#### WHAT YOU WILL DO:
From the first line to the last, restate every record word for word, leaving out the pictures.

Stored data entries
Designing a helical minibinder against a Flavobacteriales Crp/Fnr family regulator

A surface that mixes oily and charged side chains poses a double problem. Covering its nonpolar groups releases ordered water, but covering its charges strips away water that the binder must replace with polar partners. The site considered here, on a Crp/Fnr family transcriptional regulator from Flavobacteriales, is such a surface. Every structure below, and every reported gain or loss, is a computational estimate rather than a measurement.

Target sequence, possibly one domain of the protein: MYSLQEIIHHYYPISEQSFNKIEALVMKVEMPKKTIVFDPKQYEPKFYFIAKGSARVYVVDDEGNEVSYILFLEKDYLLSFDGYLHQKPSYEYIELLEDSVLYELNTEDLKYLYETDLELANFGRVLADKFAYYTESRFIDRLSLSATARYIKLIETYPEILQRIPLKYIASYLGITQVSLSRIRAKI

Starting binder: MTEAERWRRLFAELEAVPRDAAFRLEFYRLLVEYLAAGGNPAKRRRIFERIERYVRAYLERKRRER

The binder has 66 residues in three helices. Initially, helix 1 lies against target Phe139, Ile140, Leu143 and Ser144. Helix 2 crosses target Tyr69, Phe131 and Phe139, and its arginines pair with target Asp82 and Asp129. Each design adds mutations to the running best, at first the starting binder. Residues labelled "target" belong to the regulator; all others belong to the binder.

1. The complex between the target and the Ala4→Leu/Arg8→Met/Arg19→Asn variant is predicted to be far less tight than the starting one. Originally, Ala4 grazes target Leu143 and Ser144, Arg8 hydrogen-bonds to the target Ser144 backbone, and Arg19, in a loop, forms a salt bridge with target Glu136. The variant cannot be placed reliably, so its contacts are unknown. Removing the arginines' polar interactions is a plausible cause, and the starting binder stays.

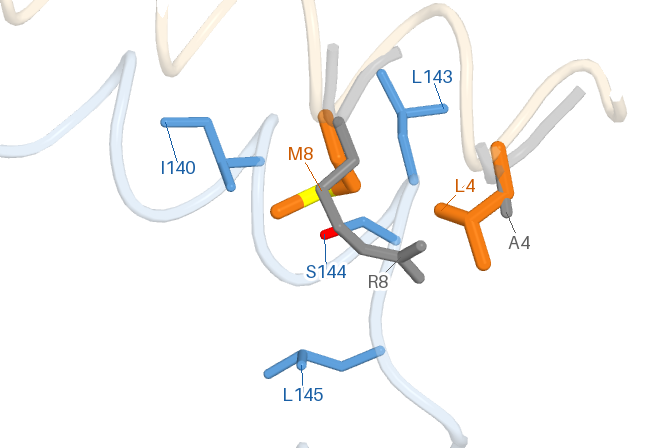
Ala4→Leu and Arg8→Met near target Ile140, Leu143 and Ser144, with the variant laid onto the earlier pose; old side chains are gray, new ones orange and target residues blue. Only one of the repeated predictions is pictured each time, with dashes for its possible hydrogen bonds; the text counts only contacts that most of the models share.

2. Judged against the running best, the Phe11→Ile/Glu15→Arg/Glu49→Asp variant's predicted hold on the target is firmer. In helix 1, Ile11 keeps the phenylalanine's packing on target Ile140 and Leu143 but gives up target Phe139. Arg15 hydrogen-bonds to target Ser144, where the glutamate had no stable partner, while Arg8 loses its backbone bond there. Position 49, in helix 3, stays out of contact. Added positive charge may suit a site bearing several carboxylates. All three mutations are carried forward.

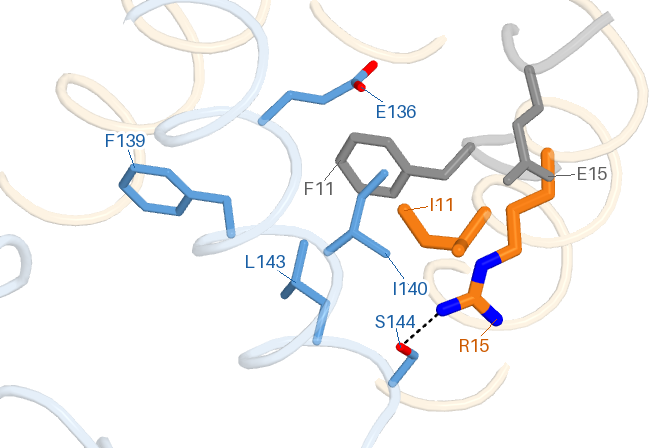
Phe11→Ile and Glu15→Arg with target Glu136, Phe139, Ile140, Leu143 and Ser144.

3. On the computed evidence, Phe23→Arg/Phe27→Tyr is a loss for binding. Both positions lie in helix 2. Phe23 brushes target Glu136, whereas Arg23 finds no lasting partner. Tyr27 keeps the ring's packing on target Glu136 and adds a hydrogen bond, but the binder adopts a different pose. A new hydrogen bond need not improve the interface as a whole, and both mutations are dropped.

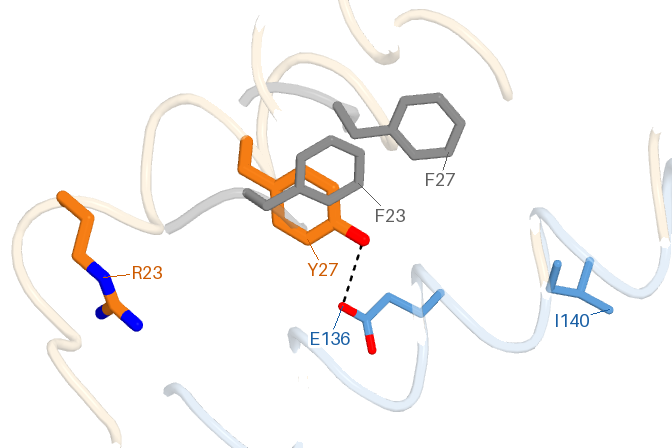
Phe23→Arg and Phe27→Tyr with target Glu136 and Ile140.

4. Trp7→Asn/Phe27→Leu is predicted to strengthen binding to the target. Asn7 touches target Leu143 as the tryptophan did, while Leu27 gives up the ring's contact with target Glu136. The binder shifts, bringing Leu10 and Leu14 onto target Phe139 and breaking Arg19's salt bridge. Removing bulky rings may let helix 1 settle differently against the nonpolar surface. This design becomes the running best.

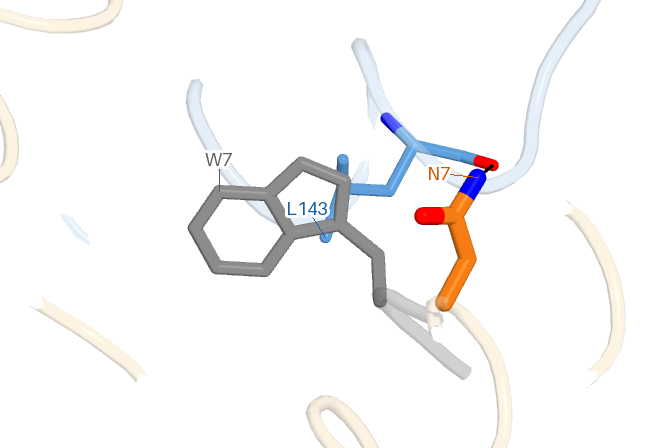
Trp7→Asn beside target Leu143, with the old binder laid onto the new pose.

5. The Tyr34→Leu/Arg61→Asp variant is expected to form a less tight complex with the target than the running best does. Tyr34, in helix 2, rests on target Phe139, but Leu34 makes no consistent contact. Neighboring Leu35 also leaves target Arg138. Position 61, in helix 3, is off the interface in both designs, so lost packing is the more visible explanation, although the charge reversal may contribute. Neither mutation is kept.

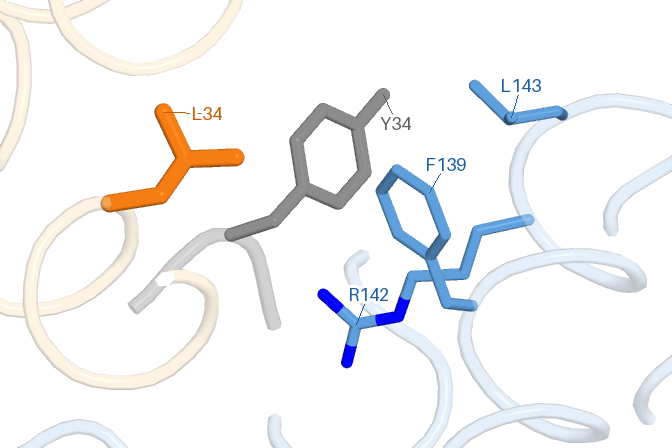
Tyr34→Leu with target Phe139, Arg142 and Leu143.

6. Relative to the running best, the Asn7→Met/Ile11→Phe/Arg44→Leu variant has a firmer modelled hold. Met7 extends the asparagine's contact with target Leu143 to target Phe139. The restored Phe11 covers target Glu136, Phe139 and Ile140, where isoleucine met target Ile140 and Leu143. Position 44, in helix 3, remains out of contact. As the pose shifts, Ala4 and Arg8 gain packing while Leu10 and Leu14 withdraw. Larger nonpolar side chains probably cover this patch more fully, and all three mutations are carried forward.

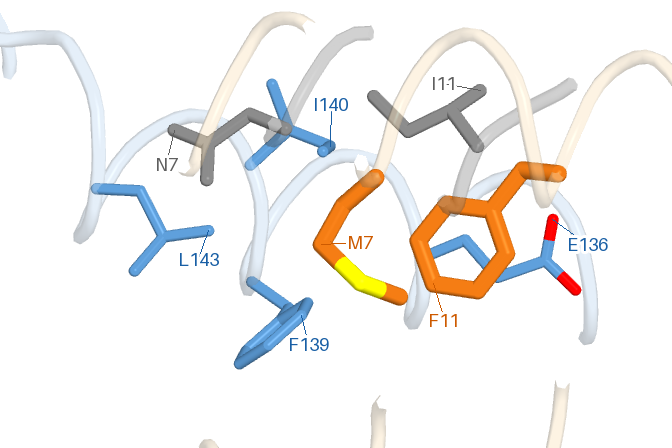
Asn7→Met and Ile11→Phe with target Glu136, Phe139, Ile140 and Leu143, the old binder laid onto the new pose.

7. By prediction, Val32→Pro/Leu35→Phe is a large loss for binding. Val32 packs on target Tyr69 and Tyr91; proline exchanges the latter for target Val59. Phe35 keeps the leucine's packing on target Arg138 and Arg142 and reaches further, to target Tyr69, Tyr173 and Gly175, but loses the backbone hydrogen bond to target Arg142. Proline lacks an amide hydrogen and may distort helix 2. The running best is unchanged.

#### YOUR SOLUTION:
Designing a helical minibinder against a Flavobacteriales Crp/Fnr family regulator

A surface that mixes oily and charged side chains poses a double problem. Covering its nonpolar groups releases ordered water, but covering its charges strips away water that the binder must replace with polar partners. The site considered here, on a Crp/Fnr family transcriptional regulator from Flavobacteriales, is such a surface. Every structure below, and every reported gain or loss, is a computational estimate rather than a measurement.

Target sequence, possibly one domain of the protein: MYSLQEIIHHYYPISEQSFNKIEALVMKVEMPKKTIVFDPKQYEPKFYFIAKGSARVYVVDDEGNEVSYILFLEKDYLLSFDGYLHQKPSYEYIELLEDSVLYELNTEDLKYLYETDLELANFGRVLADKFAYYTESRFIDRLSLSATARYIKLIETYPEILQRIPLKYIASYLGITQVSLSRIRAKI

Starting binder: MTEAERWRRLFAELEAVPRDAAFRLEFYRLLVEYLAAGGNPAKRRRIFERIERYVRAYLERKRRER

The binder has 66 residues in three helices. Initially, helix 1 lies against target Phe139, Ile140, Leu143 and Ser144. Helix 2 crosses target Tyr69, Phe131 and Phe139, and its arginines pair with target Asp82 and Asp129. Each design adds mutations to the running best, at first the starting binder. Residues labelled "target" belong to the regulator; all others belong to the binder.

1. The complex between the target and the Ala4→Leu/Arg8→Met/Arg19→Asn variant is predicted to be far less tight than the starting one. Originally, Ala4 grazes target Leu143 and Ser144, Arg8 hydrogen-bonds to the target Ser144 backbone, and Arg19, in a loop, forms a salt bridge with target Glu136. The variant cannot be placed reliably, so its contacts are unknown. Removing the arginines' polar interactions is a plausible cause, and the starting binder stays.

Ala4→Leu and Arg8→Met near target Ile140, Leu143 and Ser144, with the variant laid onto the earlier pose; old side chains are gray, new ones orange and target residues blue. Only one of the repeated predictions is pictured each time, with dashes for its possible hydrogen bonds; the text counts only contacts that most of the models share.

2. Judged against the running best, the Phe11→Ile/Glu15→Arg/Glu49→Asp variant's predicted hold on the target is firmer. In helix 1, Ile11 keeps the phenylalanine's packing on target Ile140 and Leu143 but gives up target Phe139. Arg15 hydrogen-bonds to target Ser144, where the glutamate had no stable partner, while Arg8 loses its backbone bond there. Position 49, in helix 3, stays out of contact. Added positive charge may suit a site bearing several carboxylates. All three mutations are carried forward.

Phe11→Ile and Glu15→Arg with target Glu136, Phe139, Ile140, Leu143 and Ser144.

3. On the computed evidence, Phe23→Arg/Phe27→Tyr is a loss for binding. Both positions lie in helix 2. Phe23 brushes target Glu136, whereas Arg23 finds no lasting partner. Tyr27 keeps the ring's packing on target Glu136 and adds a hydrogen bond, but the binder adopts a different pose. A new hydrogen bond need not improve the interface as a whole, and both mutations are dropped.

Phe23→Arg and Phe27→Tyr with target Glu136 and Ile140.

4. Trp7→Asn/Phe27→Leu is predicted to strengthen binding to the target. Asn7 touches target Leu143 as the tryptophan did, while Leu27 gives up the ring's contact with target Glu136. The binder shifts, bringing Leu10 and Leu14 onto target Phe139 and breaking Arg19's salt bridge. Removing bulky rings may let helix 1 settle differently against the nonpolar surface. This design becomes the running best.

Trp7→Asn beside target Leu143, with the old binder laid onto the new pose.

5. The Tyr34→Leu/Arg61→Asp variant is expected to form a less tight complex with the target than the running best does. Tyr34, in helix 2, rests on target Phe139, but Leu34 makes no consistent contact. Neighboring Leu35 also leaves target Arg138. Position 61, in helix 3, is off the interface in both designs, so lost packing is the more visible explanation, although the charge reversal may contribute. Neither mutation is kept.

Tyr34→Leu with target Phe139, Arg142 and Leu143.

6. Relative to the running best, the Asn7→Met/Ile11→Phe/Arg44→Leu variant has a firmer modelled hold. Met7 extends the asparagine's contact with target Leu143 to target Phe139. The restored Phe11 covers target Glu136, Phe139 and Ile140, where isoleucine met target Ile140 and Leu143. Position 44, in helix 3, remains out of contact. As the pose shifts, Ala4 and Arg8 gain packing while Leu10 and Leu14 withdraw. Larger nonpolar side chains probably cover this patch more fully, and all three mutations are carried forward.

Asn7→Met and Ile11→Phe with target Glu136, Phe139, Ile140 and Leu143, the old binder laid onto the new pose.

7. By prediction, Val32→Pro/Leu35→Phe is a large loss for binding. Val32 packs on target Tyr69 and Tyr91; proline exchanges the latter for target Val59. Phe35 keeps the leucine's packing on target Arg138 and Arg142 and reaches further, to target Tyr69, Tyr173 and Gly175, but loses the backbone hydrogen bond to target Arg142. Proline lacks an amide hydrogen and may distort helix 2. The running best is unchanged.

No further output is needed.